According to industry experts and executives, brands will take a cautious approach with their product portfolio this year and may not rush new handset launches until they exhaust last year’s inventory. Many firms couldn’t clear their 2022 stocks even till the December quarter as inflationary pressures weighed on consumer demand.
Muralikrishnan B, president of Xiaomi India, the country’s second largest smartphone seller, said the company plans to focus on streamlining its product portfolio, scaling the affordable range, and bringing affordability offers on select products to fuel demand.

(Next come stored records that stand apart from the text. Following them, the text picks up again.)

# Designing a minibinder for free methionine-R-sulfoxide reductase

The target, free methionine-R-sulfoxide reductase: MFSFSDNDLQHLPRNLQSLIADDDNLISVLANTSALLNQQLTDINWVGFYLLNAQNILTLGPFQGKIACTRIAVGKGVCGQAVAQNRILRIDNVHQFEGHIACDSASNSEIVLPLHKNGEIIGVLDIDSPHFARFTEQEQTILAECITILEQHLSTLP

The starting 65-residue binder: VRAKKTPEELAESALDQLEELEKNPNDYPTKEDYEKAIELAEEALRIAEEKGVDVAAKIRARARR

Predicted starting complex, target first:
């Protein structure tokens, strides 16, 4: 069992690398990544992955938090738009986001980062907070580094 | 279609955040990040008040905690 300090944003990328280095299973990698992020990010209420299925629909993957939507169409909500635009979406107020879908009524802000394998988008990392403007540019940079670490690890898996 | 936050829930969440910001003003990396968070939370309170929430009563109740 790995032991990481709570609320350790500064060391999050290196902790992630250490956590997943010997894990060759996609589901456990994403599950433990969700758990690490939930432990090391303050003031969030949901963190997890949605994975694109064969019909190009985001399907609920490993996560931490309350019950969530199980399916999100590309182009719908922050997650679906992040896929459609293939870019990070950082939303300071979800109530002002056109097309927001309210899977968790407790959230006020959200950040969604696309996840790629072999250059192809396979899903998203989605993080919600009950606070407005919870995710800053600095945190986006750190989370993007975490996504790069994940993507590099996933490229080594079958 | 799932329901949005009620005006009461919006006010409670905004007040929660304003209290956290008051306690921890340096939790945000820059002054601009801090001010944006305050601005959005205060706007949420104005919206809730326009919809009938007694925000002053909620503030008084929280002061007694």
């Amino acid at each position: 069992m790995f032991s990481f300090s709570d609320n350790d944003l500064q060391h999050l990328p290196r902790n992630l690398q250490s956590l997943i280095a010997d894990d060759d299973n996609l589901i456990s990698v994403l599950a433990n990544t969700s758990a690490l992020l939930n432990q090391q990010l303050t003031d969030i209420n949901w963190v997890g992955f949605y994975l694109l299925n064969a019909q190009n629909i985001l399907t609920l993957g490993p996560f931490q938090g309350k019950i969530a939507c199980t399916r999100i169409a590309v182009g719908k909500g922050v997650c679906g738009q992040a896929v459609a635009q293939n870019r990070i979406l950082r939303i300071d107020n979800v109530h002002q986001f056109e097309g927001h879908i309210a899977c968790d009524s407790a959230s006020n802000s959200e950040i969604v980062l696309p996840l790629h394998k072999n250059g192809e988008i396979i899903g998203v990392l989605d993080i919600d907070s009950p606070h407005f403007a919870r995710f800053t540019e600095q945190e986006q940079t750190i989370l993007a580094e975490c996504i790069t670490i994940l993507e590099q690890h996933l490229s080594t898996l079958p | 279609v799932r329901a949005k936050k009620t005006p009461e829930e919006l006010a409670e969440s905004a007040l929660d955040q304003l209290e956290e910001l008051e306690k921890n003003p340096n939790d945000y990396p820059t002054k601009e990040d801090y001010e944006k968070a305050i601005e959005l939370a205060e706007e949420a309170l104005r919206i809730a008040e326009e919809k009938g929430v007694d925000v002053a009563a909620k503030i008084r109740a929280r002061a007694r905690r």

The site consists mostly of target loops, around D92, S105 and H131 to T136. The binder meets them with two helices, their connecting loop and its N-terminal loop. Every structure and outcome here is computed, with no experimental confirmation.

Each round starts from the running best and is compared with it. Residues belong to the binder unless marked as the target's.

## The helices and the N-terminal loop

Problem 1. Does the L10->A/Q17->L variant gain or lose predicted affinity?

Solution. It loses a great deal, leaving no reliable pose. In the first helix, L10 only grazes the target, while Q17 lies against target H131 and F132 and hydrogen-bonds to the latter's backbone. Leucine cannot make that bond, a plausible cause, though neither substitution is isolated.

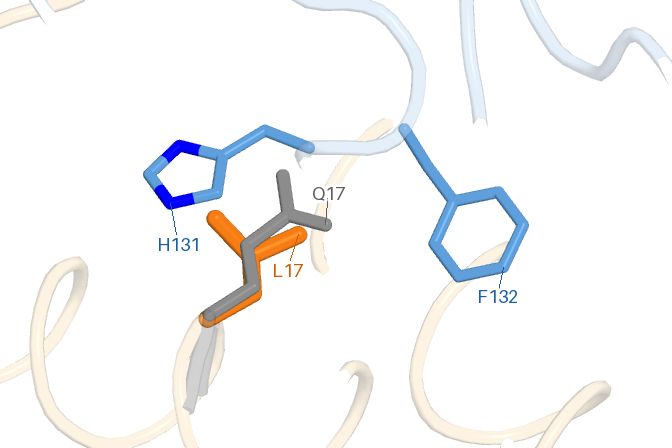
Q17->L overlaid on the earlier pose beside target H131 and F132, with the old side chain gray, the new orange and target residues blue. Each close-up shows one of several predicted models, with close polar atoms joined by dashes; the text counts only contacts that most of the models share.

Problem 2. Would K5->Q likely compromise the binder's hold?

He added that the brand will have a “leaner” portfolio this year.
Similarly, rival Realme is also adjusting its portfolio in line with the shifting consumer preferences and the economic downturn. “Macroeconomic scenarios can impact demand for consumer products in more ways than one. We are closely monitoring consumer trends and adapting our offerings to meet these changing needs and preferences,” said Madhav Sheth, CEO, Realme India.

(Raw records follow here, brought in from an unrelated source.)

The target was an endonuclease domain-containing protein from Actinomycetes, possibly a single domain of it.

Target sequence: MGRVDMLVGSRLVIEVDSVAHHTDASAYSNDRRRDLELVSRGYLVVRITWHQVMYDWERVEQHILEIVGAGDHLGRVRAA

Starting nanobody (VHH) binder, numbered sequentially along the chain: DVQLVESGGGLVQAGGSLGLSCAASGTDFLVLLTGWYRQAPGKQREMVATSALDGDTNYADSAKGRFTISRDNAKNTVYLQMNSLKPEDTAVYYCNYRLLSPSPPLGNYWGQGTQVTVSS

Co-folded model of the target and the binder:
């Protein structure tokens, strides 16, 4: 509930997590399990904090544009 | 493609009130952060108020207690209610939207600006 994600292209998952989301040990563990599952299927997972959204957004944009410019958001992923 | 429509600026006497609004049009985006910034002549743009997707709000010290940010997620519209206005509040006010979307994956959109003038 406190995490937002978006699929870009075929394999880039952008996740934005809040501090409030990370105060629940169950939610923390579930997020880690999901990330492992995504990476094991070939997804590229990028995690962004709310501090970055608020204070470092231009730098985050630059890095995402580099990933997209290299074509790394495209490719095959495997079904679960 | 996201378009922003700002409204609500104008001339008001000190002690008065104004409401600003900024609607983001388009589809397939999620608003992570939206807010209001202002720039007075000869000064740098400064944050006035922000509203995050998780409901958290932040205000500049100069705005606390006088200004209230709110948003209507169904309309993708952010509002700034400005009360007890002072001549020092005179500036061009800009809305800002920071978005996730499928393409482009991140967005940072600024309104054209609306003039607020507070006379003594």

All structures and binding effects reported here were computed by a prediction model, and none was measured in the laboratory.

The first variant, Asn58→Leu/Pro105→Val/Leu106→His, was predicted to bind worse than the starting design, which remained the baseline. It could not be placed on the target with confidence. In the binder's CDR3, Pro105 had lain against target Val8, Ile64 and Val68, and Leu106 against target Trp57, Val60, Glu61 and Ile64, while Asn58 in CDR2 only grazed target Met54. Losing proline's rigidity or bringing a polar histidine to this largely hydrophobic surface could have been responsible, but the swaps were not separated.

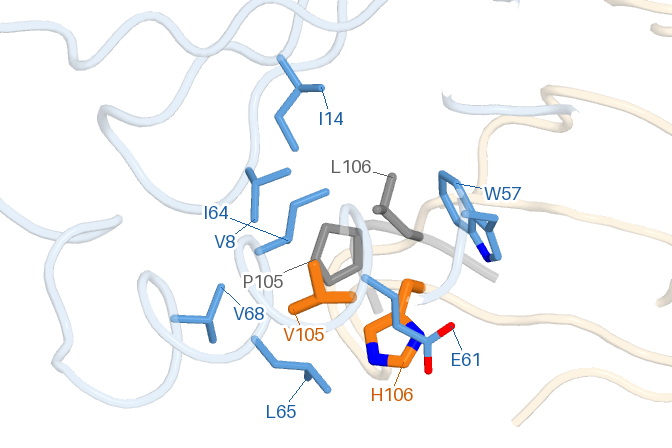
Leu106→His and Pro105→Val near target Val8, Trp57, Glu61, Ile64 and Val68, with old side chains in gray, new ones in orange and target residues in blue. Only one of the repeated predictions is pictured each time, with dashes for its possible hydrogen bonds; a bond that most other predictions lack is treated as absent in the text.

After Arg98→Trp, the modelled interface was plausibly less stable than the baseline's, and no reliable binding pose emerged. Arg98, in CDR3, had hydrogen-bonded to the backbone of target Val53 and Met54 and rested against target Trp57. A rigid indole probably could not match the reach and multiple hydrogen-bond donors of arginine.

Market trackers like Counterpoint Research, the International Data Corporation (IDC) and Canalys, have all noted a drop in India’s smartphone market recently. Counterpoint said smartphone shipments in India fell 9% in 2022, while Canalys noted a 27% drop in the December quarter compared to a year earlier.
“Brands will be conservative with their portfolio and more thoughtful with their inventory management. Retailers are already holding on to last year’s inventory. Due to overestimation towards the start of last year, brands ended up holding a lot of older model component inventory. The entire year went in clearing the inventory as the demand was much lower than their expectation,” said Sanyam Chaurasia, Technology Market Analyst at Canalys.

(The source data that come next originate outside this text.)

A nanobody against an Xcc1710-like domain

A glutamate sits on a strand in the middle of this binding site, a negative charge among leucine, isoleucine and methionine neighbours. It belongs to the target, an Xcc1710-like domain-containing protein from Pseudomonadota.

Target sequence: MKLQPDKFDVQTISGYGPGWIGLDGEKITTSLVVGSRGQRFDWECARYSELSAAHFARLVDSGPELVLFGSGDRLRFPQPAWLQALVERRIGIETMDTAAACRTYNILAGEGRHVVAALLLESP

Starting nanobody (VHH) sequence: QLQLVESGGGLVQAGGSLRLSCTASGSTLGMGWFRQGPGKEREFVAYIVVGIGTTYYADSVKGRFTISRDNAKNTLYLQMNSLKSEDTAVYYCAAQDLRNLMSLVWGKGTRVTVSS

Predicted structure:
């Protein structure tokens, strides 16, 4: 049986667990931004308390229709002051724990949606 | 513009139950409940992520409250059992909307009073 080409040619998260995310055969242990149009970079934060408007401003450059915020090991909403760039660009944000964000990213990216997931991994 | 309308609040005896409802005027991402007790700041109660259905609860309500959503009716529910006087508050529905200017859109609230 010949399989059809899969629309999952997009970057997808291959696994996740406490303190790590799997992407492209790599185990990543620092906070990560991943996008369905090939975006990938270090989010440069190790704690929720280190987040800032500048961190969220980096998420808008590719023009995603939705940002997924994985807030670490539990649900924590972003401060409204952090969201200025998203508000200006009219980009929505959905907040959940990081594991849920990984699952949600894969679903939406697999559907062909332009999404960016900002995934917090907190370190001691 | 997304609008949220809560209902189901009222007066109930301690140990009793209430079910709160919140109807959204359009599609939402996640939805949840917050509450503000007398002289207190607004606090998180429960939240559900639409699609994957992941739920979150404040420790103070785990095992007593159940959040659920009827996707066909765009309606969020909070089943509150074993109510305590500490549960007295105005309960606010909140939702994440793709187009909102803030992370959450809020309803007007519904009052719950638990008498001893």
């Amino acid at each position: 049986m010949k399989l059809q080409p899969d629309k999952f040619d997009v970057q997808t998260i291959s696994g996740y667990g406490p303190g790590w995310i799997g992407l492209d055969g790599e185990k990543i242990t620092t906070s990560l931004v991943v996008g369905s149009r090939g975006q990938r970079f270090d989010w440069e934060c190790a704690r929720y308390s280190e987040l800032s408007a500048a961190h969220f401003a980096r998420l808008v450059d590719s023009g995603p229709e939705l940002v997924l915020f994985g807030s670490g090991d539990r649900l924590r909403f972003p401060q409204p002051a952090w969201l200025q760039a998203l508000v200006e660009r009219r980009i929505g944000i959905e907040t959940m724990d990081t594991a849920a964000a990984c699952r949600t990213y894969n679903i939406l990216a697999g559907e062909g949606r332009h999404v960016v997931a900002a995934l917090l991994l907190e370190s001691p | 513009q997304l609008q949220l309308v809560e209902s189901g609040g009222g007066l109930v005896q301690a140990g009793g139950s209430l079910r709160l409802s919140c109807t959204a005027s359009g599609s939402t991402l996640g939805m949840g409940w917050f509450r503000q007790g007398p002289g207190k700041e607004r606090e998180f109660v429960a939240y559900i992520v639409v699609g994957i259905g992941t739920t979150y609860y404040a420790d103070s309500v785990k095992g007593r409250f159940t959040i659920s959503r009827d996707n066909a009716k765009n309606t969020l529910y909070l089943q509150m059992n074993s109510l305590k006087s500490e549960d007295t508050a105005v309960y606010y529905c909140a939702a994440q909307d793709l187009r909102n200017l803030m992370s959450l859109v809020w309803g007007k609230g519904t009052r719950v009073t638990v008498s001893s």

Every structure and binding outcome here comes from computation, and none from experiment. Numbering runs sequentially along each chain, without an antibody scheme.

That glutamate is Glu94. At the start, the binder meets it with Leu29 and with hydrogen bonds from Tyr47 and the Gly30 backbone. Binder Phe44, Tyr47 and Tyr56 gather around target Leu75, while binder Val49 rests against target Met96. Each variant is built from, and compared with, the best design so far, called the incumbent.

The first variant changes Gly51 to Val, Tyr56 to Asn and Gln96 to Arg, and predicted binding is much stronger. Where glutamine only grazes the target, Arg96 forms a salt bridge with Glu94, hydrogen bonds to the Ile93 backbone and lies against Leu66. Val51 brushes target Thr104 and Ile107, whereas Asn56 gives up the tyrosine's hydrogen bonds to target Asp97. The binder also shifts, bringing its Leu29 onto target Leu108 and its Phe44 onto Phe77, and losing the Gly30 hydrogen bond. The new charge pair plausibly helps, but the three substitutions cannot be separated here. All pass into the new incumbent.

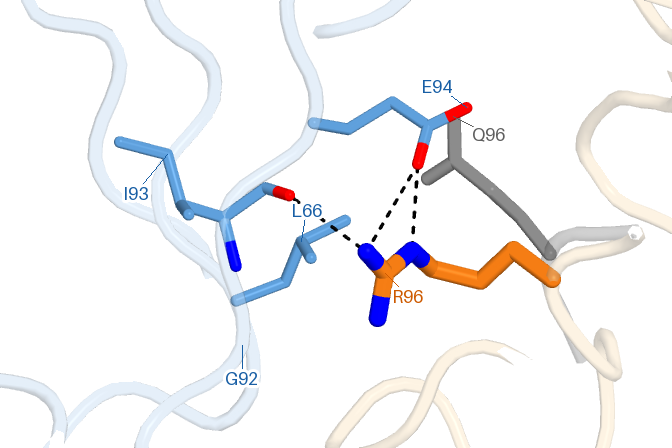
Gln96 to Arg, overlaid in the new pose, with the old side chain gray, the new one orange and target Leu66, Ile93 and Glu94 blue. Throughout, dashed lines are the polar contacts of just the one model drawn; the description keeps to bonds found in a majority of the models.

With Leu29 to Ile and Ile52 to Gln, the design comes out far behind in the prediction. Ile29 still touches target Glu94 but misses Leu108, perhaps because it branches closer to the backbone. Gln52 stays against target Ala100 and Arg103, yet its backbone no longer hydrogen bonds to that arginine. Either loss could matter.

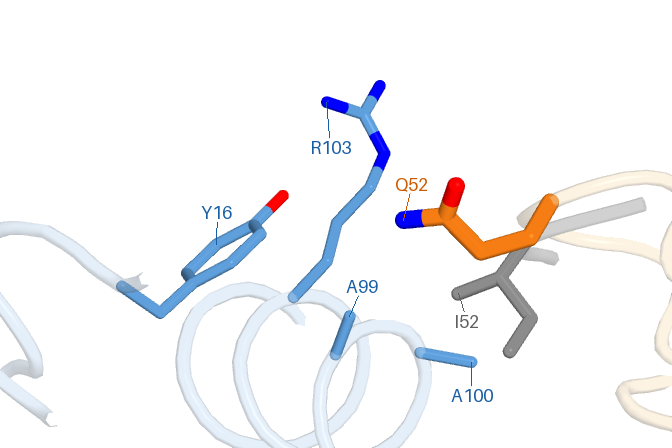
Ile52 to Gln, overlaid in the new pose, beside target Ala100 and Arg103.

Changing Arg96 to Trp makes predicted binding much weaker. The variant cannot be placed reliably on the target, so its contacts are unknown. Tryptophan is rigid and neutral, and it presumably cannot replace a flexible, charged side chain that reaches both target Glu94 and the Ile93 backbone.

Tarun Pathak, Research Director at Counterpoint, concurred, and said most brands will be more aligned towards premium products. “We will see more foldable phones this year from Chinese brands,” he added.
The premium segment is expected to remain largely unaffected by the economic situation. The segment, which includes phones priced above ₹30,000, accounted for 11% of India’s smartphone shipments and 35% of market revenue in 2022, according to Counterpoint.
However, that doesn’t necessarily mean that the budget segments will be completely overlooked. On the contrary, Pathak said some brands will focus on budget phones as well in order to cater to feature phone users who may choose to upgrade to smartphones this year. He added, however, that the premium and mid-tier segments will grow faster.
Xiaomi, for instance, is looking to tighten the budget and mid-premium segments, said Muralikrishnan B. “While we expect the market demand to remain flat in terms of volume, we are optimistic that the IT (Income Tax) relief to the middle class would spur some demand in 2023,” he said.
Canalys’ Chaurasia said pending government orders may materialize during the later part of the year, ahead of the 2024 general elections, partly driving demand. He also pointed out that big brands, who have larger margins on their products, may look to provide deals to make devices more attractive to users.
“There is no margin in the entry-level segment. Big brands who can grab the margin from high-end will push budget smartphones and do some cost-cutting and cross-selling via high-end products,” he said.